With its new applications in alternative fuels (e.g. fuel cells, DME and LPG), there is a huge potential market for methanol production. This project is investigating the possibility of using biogas from anaerobic digestor (AD) plants (640 in the UK) in conjunction with hydrogen produced from a curtailed wind farm (270 in the UK) to produce methanol from a completely renewable source. This green source of methanol has the scope to provide an addition £2 million to the UK economy through production of non-petrochemical fuel.
The project is collaboratively headed by Nancy Artioli and Gosia Swadźba-Kwaśny, and aims to combine both chemical and engineering strategies to improve current gas-to-methanol production methods. This will include development of a new solid catalyst with an ionic liquid layer (SCILL) in conjunction with a novel micro-channel fixed bed reactor.

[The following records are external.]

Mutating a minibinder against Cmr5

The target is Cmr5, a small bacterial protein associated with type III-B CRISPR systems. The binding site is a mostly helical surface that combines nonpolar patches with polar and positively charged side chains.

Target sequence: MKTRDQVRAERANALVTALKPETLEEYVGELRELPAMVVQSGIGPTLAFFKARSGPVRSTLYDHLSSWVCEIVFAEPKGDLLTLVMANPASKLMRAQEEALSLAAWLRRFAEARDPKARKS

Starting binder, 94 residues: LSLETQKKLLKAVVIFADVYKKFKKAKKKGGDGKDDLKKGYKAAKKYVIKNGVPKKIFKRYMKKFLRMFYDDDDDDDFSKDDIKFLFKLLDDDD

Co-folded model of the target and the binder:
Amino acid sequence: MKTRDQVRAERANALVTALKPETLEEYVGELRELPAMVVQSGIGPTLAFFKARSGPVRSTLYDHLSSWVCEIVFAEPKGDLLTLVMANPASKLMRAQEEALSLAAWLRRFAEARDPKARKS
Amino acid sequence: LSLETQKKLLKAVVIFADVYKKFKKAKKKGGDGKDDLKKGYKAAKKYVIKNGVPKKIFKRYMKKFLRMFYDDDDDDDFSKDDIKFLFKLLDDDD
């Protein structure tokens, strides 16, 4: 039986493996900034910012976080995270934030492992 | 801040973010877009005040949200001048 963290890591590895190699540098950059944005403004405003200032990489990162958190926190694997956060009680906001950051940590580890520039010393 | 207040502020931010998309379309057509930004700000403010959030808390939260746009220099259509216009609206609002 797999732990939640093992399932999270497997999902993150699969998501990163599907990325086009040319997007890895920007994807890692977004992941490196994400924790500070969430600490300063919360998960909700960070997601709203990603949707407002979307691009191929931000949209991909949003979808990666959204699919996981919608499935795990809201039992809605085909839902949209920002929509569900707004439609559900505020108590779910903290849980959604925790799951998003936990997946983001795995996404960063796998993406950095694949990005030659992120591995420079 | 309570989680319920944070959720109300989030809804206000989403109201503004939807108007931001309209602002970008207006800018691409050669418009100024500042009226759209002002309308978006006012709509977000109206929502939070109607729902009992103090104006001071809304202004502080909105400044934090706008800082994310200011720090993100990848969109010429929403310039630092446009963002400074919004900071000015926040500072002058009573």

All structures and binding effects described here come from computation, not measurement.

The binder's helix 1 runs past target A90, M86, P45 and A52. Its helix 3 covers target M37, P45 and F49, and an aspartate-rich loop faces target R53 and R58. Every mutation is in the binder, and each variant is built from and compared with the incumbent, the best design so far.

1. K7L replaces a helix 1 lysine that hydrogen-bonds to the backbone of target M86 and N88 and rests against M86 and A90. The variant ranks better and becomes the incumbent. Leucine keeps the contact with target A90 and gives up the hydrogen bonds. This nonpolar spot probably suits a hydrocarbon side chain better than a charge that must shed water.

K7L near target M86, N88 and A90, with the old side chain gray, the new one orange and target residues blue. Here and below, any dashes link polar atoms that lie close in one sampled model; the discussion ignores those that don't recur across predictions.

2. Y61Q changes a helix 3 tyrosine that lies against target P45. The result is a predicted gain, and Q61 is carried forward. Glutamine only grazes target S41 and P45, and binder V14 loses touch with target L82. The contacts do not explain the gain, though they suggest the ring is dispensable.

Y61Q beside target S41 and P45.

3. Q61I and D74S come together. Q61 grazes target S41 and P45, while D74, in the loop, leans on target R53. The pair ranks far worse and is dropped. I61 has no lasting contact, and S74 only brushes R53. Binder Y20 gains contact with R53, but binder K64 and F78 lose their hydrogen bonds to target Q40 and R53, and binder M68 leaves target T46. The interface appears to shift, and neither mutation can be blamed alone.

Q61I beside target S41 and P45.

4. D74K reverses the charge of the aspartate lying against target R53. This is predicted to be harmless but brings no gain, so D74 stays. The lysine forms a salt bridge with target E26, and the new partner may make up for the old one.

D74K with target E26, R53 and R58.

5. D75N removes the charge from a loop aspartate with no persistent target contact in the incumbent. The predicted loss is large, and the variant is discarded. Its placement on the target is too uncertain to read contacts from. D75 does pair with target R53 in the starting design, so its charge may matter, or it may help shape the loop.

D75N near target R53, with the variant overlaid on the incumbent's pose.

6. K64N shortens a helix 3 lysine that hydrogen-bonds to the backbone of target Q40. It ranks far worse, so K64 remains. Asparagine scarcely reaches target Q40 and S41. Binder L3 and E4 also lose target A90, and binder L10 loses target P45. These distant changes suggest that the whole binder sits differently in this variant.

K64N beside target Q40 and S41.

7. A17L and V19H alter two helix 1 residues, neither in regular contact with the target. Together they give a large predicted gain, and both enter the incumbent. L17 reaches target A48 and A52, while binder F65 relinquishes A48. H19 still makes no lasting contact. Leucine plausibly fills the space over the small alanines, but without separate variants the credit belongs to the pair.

Sustainable energy storage technology for distribution of renewable power.
Sustainable energy storage technology for distribution of renewable power.

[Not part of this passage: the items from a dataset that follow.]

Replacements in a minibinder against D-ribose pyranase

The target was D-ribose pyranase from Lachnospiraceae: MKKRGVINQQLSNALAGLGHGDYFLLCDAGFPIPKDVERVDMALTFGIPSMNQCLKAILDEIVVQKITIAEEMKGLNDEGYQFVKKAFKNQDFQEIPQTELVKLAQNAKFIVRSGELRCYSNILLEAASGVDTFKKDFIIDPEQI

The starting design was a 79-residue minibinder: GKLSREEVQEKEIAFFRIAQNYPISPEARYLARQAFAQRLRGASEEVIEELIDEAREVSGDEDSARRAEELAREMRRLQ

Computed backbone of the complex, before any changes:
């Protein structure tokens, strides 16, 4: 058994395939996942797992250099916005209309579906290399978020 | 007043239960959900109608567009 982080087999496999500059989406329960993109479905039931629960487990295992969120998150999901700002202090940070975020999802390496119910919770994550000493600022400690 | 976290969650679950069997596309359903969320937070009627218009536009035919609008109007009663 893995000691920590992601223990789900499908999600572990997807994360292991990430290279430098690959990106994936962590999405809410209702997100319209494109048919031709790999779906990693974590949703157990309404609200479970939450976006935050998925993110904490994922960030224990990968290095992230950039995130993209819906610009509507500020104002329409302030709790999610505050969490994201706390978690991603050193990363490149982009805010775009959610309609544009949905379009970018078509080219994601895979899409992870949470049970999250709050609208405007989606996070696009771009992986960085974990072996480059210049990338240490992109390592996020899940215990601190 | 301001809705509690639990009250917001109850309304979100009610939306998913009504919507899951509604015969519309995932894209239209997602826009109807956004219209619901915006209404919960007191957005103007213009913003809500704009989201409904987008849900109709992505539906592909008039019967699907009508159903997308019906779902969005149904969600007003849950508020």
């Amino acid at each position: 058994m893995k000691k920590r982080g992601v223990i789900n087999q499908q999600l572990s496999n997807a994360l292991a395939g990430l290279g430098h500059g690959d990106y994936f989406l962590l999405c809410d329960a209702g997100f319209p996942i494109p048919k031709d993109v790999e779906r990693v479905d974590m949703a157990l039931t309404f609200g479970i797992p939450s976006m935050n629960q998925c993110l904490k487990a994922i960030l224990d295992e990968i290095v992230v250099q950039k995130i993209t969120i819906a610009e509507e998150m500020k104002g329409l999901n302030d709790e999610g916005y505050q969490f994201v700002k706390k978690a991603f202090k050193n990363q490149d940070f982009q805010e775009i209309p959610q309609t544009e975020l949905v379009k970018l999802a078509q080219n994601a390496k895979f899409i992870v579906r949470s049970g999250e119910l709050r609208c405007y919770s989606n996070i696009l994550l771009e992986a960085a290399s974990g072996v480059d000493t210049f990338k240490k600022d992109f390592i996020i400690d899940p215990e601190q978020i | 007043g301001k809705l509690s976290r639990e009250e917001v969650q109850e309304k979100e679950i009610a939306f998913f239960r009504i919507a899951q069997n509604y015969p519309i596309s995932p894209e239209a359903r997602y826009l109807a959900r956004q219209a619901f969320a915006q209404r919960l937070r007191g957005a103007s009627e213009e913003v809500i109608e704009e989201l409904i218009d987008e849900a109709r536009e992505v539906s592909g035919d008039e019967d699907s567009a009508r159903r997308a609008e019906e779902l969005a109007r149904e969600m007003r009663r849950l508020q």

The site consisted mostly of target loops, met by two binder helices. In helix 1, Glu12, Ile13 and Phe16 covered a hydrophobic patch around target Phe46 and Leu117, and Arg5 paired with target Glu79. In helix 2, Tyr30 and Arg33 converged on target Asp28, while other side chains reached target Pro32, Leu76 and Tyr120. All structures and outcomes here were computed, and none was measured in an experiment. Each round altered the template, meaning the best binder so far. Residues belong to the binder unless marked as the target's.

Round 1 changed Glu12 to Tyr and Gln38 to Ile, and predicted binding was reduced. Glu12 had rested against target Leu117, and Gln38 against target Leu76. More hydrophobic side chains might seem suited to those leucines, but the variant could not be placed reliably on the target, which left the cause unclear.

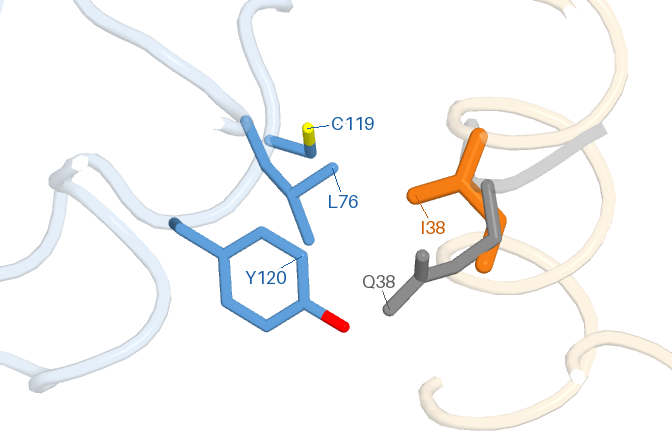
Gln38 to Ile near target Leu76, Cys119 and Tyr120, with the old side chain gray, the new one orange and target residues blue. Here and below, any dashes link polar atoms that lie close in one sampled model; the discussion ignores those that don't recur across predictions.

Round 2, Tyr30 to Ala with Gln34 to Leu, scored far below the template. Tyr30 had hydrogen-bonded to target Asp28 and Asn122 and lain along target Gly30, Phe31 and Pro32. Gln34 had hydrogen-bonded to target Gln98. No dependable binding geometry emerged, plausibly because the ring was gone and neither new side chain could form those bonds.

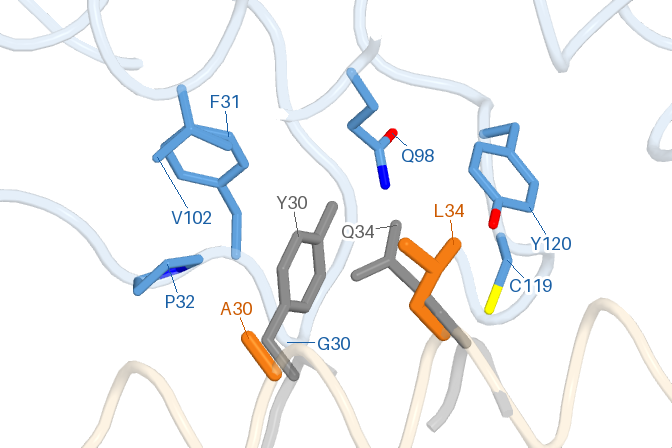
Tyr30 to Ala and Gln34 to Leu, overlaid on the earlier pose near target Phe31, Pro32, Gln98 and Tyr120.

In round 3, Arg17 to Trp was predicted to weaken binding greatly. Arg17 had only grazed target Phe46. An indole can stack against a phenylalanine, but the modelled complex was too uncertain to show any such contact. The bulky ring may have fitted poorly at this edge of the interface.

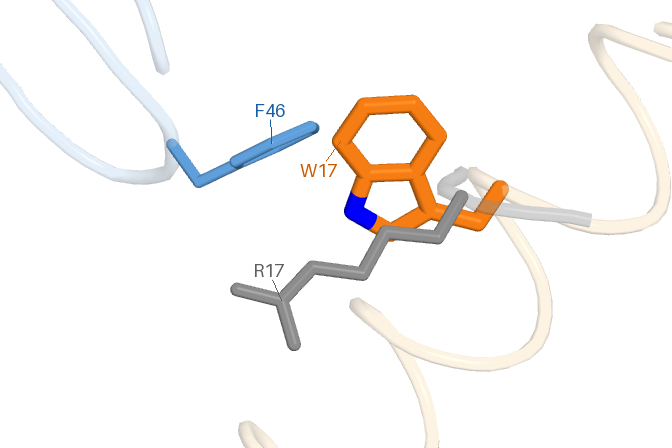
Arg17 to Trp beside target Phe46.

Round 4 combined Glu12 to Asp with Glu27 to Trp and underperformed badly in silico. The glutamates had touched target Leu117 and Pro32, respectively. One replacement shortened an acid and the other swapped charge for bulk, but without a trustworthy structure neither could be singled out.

The intermittent nature of renewable energy sources such as solar and wind power poses many challenges in our current energy market, in which power on demand is a key expectation. Energy storage solutions are key to bridging the gap between the wealth of renewable power available, and the limitations of when it is available. Past research has often focused on batteries employing liquid electrolytes and lithium charge carriers, but these devices are often faced with issues of safety (leakage, flammability), limited lifetimes and resource availability (e.g. lithium and cobalt).

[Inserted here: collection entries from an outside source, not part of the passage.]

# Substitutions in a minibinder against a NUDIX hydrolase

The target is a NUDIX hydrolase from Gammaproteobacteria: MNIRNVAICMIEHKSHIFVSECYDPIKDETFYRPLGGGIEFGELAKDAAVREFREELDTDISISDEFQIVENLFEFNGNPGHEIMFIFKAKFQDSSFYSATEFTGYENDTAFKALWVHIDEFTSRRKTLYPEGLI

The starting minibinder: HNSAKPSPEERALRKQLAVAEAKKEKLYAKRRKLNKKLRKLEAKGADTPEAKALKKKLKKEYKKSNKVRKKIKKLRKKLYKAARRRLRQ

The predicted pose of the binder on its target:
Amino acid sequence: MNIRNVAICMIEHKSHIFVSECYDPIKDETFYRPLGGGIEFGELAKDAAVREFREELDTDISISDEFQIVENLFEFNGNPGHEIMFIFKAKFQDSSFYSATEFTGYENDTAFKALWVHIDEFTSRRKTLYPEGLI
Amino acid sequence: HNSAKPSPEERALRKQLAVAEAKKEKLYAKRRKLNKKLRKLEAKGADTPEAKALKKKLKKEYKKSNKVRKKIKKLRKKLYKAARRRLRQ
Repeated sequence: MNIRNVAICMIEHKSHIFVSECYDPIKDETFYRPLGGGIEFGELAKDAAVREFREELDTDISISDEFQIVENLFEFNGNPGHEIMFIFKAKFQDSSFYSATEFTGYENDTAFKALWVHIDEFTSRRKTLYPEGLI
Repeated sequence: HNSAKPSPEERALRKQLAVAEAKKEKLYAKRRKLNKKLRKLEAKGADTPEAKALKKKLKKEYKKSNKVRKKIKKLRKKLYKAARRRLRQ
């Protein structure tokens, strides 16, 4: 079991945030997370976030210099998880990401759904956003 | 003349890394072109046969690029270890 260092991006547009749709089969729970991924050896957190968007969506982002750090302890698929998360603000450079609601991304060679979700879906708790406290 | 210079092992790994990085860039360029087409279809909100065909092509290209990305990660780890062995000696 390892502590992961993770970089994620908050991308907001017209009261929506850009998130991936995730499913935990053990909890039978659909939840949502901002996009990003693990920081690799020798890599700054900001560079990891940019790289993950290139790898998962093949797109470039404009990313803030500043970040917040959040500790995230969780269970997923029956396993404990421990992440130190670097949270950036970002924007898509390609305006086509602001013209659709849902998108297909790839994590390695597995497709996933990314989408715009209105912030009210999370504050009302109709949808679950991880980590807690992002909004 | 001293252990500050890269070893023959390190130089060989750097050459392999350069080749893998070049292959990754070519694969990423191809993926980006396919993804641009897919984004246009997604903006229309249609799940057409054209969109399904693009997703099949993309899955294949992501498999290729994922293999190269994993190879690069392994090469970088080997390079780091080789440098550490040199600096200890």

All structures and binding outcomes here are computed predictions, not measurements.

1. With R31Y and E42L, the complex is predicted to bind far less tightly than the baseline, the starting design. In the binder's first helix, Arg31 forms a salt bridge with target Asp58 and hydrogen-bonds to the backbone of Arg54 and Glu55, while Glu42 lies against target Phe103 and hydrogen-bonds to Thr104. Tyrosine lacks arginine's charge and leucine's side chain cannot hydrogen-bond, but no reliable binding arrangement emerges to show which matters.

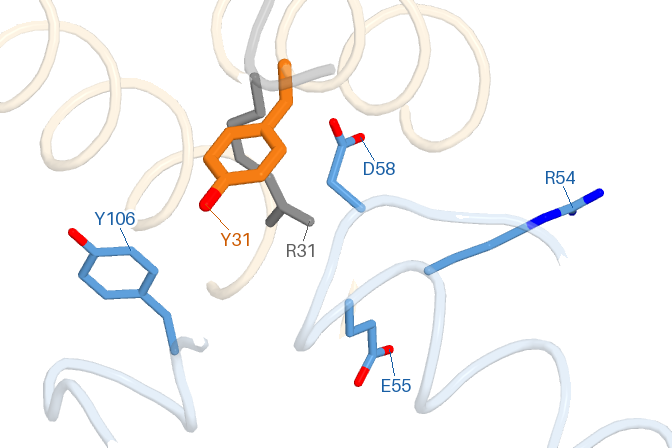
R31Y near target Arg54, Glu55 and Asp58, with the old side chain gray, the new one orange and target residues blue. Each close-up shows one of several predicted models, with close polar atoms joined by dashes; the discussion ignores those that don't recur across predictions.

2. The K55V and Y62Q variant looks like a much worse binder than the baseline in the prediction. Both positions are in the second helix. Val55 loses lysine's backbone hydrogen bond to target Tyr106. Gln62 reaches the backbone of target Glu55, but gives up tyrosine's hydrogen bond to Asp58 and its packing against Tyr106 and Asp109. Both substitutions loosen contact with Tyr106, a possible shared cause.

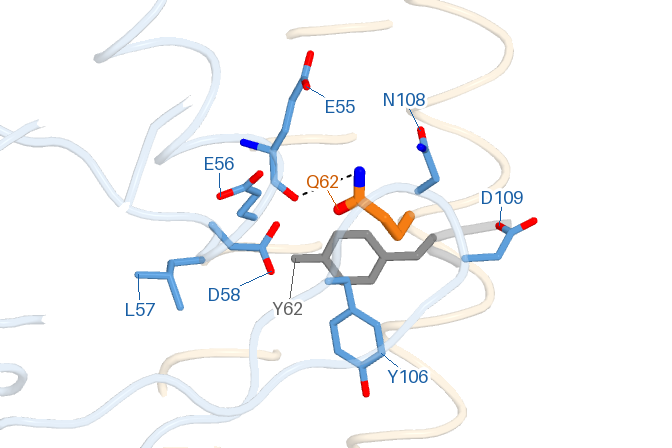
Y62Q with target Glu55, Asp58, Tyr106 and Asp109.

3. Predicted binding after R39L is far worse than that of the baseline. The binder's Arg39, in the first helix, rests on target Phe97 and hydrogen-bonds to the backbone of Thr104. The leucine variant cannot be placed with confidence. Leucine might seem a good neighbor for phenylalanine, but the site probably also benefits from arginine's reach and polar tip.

Research by the combined groups of Nockemann, Glover, Swadźba-Kwaśny and Holbrey investigates the possibility of solid-state electrolytes incorporating ionic liquid technologies to provide improved safety and allow for the use of more abundant elements, such as sodium or magnesium, as charge carriers. This will provide insight into the possible uses of these solid-state electrolytes in applications such as grid stabilisation and electric vehicles, and their potential to offer safer, faster-charging and longer-lasting rechargeable batteries.
With support from Horiba-MIRA Ltd. and Wrights Group Ltd.
Andrew C. Marr and Patricia C. Marr are investigating applications of ionic liquids in biocatalysis and renewables valorisation.
Ionic liquids have many unique properties that can be applied to invent innovative technological solutions to industrial problems.
Ionic liquids have been shown to stabilise proteins. The addition of ionic liquids to enzymes, and synthetic biocatalysts such as artificial metalloenzymes, can improve the separation and recycling. Bio-derived catalysts can be entrapped within an ionic liquid gel in order to further improve their ease of use.
The tuneable solvent properties of ionic liquids can also be exploited. Ionic liquids can be prepared that are not miscible with water, yet have a high ability to dissolve and extract polar solutes. Coupled with their biocompatibility, this allows bioprocesses to be operated with a layer of ionic liquid that extracts the product as it is formed.
The low volatility of ionic liquids can also assist in bioprocess and renewable separations. In reactions that increase the volatility of the substrate chemical, operating in an ionic liquid enables the reaction to be run under vacuum, thus separating the product from the catalyst as it is formed.
We thank the EPSRC Catalysis Hub and the EU FP7 project GRAIL for support.